I felt crippled.  Broken.  Silenced.  My heart ripped out.  Really, it was that awful.  Worse than having new shoes that you need to break in.  Worse than feeling awkward because your fingers don't know quite how to move (which I already knew from playing with the rental).  There, I had just been learning to make those beautiful notes that my heart has longed to play my whole life--and they were gone.  What if I was never going to be able to make them again?  It was worse than losing my voice and not being able to talk.  It was as if something had broken my soul.

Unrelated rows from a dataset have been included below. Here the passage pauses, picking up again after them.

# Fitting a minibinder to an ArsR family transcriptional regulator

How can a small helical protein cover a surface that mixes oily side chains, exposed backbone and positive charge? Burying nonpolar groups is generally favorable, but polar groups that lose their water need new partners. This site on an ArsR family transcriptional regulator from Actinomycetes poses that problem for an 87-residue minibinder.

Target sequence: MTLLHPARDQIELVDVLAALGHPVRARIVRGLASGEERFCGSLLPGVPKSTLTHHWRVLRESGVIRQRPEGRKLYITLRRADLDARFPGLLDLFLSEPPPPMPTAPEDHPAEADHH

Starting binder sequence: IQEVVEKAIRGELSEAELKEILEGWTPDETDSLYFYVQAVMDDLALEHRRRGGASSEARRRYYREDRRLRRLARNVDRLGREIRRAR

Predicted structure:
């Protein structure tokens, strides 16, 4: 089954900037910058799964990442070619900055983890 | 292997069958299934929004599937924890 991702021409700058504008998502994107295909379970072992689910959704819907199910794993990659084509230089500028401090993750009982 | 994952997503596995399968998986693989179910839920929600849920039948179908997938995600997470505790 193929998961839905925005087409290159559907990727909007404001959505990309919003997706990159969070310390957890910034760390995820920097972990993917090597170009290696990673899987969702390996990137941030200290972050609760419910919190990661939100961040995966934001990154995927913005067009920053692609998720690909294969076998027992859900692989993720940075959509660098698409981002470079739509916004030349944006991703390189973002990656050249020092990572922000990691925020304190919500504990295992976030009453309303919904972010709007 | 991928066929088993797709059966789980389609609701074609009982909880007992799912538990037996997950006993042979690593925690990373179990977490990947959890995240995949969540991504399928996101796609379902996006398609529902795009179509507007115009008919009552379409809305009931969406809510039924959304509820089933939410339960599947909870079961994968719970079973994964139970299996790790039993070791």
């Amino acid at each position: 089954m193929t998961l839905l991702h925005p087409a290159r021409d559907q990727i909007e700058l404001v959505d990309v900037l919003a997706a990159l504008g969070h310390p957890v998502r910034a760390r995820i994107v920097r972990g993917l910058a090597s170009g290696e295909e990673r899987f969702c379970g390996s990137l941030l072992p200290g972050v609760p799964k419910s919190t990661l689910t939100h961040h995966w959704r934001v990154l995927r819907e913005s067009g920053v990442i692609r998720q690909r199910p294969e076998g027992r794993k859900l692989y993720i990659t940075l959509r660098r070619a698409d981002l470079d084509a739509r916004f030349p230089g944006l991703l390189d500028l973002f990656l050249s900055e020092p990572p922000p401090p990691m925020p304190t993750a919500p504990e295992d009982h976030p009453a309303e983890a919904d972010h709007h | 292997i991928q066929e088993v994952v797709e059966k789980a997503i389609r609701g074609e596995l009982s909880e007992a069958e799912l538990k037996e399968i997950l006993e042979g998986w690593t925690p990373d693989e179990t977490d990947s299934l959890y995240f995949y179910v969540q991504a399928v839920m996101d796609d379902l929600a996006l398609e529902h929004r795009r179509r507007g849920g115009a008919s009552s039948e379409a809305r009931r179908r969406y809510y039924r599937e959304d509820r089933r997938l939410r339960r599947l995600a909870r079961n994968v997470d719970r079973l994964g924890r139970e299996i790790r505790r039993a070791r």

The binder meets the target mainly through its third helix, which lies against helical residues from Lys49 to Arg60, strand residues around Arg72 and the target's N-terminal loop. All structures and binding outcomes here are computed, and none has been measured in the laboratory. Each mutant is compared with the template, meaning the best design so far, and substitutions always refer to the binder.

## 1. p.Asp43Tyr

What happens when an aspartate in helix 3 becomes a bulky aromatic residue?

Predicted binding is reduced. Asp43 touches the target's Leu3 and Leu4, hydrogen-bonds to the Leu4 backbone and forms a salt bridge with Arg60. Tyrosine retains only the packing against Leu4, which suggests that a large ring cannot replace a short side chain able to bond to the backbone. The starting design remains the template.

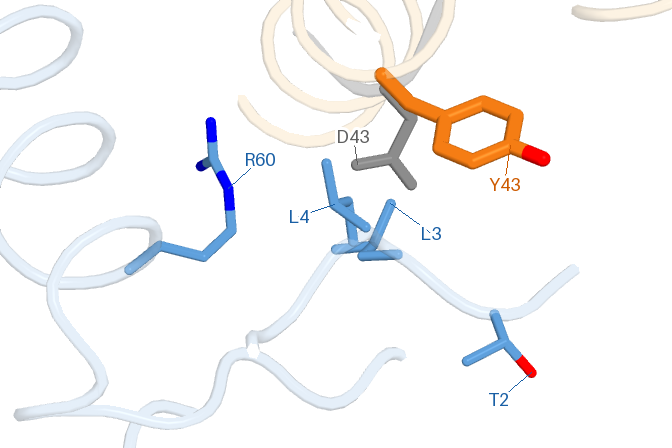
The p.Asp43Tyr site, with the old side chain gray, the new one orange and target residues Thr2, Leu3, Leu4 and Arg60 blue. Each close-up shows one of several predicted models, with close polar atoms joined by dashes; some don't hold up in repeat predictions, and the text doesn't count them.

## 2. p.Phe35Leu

Hyperbole?  Perhaps.  But I was pretty miserable all last week, unable to make the music that I wanted to make.  I practiced most every day, working on learning the fingering without the tapes, but I just couldn't ignore how the fiddle itself sounded--and, yes, it was the fiddle, not my poor fingering.  I checked the notes with my tuner as I played, and everything sounded wrong even when I managed to find the right notes.

I called the store on Tuesday evening and made sure that I would be able to come in on Saturday after my class and try again.  I talked with my friend Marie at fencing who has been learning to play the ukelele, and she told me, "Don't be shy.  Go in and ask for as many fiddles as they have, then sit down and play them all over and over again, until you find one that you keep picking up.  Then you'll know which one you are meant to play."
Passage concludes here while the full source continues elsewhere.